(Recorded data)
((
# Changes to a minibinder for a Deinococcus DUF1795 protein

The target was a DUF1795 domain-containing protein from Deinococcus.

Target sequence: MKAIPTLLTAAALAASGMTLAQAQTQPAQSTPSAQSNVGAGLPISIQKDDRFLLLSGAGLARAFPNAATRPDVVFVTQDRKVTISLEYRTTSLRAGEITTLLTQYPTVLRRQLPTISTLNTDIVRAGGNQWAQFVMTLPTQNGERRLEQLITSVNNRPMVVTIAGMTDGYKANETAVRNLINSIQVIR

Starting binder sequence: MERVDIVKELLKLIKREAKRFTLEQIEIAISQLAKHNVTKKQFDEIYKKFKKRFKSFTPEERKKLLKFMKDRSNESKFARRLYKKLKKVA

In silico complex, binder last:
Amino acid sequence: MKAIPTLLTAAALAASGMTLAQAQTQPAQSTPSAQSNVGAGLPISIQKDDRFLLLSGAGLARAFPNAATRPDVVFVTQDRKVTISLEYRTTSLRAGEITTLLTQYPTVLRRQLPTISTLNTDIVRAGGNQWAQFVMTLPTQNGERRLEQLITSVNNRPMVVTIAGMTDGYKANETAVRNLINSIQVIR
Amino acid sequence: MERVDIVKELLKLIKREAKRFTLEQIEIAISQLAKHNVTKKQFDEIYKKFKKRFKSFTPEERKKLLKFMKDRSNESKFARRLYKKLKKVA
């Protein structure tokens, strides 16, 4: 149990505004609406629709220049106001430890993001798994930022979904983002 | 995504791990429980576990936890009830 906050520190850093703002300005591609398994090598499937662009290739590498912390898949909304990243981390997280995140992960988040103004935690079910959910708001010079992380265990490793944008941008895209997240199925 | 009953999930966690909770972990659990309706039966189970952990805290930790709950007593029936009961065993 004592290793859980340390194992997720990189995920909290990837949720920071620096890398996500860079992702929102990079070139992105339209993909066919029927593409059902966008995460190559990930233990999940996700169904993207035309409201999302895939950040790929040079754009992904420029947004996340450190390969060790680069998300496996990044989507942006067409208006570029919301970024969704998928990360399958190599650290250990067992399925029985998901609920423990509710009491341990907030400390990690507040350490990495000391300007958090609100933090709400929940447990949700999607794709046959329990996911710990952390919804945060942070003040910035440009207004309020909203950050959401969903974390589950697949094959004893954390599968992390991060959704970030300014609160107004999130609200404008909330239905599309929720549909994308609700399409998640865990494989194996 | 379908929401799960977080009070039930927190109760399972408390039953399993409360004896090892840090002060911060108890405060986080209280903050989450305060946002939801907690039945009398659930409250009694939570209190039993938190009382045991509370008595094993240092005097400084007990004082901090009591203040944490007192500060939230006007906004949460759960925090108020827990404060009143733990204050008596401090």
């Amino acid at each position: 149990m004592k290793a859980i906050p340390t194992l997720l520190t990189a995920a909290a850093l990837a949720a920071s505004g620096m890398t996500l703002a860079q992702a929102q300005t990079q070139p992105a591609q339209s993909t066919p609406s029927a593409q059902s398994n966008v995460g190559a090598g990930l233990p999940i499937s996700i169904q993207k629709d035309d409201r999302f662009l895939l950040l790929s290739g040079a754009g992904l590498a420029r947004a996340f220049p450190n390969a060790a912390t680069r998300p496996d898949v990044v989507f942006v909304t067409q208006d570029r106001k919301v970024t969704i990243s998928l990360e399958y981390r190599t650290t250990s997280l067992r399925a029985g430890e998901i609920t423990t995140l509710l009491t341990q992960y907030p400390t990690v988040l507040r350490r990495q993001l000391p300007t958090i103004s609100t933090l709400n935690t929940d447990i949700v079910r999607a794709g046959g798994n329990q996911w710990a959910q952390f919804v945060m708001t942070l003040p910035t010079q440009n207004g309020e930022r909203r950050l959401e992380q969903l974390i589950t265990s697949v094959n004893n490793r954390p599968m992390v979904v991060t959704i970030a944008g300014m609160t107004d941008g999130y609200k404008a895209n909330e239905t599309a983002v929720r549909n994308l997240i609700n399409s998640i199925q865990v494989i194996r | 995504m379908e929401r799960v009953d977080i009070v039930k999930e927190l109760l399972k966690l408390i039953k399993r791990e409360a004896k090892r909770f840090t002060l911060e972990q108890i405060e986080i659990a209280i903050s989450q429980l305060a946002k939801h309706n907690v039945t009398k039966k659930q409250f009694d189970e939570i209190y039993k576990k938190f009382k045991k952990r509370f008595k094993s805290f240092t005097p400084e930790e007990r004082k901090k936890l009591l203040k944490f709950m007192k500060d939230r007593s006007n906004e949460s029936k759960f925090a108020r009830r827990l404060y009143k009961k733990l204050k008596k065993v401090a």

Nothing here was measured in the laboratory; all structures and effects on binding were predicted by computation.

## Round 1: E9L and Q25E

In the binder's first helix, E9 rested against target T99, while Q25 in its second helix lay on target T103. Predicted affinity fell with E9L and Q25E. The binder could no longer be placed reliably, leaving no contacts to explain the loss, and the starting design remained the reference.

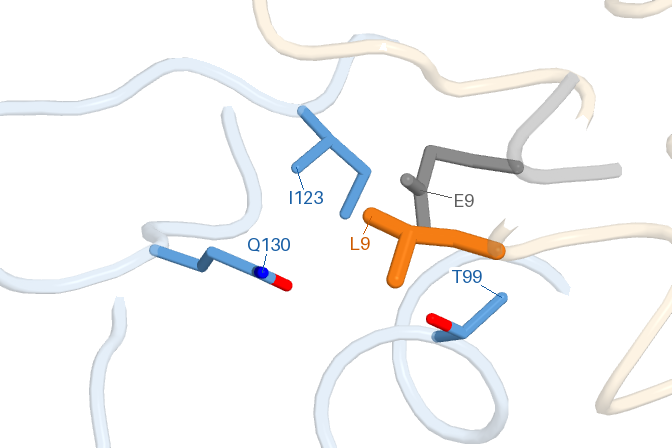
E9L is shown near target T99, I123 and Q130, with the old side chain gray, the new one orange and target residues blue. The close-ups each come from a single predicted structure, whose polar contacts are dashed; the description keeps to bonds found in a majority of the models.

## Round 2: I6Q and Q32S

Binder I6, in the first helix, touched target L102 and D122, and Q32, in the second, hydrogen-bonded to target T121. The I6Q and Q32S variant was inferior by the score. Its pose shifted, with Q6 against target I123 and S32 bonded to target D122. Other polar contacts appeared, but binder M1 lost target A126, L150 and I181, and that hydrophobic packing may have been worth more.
))
((
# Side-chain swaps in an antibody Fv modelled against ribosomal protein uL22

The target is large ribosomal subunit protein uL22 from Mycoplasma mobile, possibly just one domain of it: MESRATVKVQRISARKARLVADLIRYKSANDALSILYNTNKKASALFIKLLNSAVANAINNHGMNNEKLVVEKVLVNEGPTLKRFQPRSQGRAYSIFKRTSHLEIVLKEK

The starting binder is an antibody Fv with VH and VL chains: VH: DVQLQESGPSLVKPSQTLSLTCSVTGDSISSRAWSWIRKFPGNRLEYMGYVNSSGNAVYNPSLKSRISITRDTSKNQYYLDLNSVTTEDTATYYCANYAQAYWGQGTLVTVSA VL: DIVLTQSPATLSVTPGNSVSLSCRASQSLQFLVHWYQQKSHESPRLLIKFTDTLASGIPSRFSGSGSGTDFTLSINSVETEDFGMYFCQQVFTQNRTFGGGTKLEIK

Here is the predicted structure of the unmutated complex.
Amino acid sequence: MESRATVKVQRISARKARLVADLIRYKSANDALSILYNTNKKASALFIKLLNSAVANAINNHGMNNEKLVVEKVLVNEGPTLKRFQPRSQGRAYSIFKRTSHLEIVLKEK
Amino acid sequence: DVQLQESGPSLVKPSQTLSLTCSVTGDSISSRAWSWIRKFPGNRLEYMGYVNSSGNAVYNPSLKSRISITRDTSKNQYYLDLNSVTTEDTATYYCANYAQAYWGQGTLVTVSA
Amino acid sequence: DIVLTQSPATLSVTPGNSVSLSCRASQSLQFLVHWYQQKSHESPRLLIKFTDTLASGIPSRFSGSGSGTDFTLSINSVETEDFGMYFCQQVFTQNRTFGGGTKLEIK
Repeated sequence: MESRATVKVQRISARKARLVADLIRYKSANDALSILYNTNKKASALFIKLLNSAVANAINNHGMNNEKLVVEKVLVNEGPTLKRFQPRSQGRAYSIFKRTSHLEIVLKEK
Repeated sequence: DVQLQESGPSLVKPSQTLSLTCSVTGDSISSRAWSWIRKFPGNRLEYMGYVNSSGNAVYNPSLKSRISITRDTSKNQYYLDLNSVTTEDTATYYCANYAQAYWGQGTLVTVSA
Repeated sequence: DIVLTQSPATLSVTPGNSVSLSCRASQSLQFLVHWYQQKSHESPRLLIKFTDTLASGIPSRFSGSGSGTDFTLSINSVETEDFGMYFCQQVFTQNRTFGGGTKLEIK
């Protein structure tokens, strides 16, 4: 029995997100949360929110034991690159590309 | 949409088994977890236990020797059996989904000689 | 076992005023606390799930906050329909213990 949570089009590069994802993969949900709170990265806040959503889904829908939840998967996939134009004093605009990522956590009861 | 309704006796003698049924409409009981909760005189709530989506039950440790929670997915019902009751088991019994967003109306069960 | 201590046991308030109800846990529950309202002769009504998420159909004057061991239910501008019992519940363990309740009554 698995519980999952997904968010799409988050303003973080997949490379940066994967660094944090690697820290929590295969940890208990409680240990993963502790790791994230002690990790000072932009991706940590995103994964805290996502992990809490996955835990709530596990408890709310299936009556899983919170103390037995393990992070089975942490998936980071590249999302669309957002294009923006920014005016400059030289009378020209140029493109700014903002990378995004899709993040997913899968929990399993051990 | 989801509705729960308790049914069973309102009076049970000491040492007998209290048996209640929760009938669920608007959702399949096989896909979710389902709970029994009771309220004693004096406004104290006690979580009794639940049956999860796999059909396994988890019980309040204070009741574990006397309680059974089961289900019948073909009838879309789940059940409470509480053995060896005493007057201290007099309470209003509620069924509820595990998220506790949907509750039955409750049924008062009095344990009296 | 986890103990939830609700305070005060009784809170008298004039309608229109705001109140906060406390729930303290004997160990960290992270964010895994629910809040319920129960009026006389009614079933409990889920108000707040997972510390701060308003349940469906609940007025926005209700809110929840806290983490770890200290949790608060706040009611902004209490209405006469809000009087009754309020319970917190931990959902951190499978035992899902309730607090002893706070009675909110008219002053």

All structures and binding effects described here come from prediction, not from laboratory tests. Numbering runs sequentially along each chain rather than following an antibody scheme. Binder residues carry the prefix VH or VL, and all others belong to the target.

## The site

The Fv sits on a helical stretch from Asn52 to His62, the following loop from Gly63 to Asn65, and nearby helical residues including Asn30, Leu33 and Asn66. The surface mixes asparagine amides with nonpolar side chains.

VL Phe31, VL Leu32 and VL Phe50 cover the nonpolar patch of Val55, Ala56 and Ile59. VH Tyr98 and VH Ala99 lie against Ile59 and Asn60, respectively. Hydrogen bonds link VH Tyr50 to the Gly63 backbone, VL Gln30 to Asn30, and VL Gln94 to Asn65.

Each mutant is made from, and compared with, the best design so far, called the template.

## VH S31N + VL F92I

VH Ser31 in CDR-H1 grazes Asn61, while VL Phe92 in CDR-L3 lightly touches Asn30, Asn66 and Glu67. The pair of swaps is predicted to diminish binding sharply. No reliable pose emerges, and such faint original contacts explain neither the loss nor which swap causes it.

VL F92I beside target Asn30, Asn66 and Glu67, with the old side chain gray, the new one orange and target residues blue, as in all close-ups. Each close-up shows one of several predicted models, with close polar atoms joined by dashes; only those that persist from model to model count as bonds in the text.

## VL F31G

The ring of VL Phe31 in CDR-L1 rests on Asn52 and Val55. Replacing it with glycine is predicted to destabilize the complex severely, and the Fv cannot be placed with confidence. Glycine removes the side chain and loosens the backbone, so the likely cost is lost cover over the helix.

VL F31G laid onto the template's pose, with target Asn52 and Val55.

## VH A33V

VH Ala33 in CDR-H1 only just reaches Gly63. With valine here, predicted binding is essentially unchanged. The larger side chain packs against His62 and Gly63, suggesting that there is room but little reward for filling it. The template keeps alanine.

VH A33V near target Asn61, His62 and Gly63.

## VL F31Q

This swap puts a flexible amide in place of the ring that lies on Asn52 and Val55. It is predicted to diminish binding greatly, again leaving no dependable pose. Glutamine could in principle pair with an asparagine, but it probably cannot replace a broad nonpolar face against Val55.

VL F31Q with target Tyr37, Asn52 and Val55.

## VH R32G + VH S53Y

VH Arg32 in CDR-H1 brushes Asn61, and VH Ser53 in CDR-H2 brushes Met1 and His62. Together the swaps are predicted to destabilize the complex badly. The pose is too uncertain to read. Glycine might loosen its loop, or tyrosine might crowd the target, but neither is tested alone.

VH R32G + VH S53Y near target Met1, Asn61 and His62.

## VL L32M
))
The lines to return are those in the entries above that include "first".

→ Response to the task:
In the binder's first helix, E9 rested against target T99, while Q25 in its second helix lay on target T103. Predicted affinity fell with E9L and Q25E. The binder could no longer be placed reliably, leaving no contacts to explain the loss, and the starting design remained the reference.
Binder I6, in the first helix, touched target L102 and D122, and Q32, in the second, hydrogen-bonded to target T121. The I6Q and Q32S variant was inferior by the score. Its pose shifted, with Q6 against target I123 and S32 bonded to target D122. Other polar contacts appeared, but binder M1 lost target A126, L150 and I181, and that hydrophobic packing may have been worth more.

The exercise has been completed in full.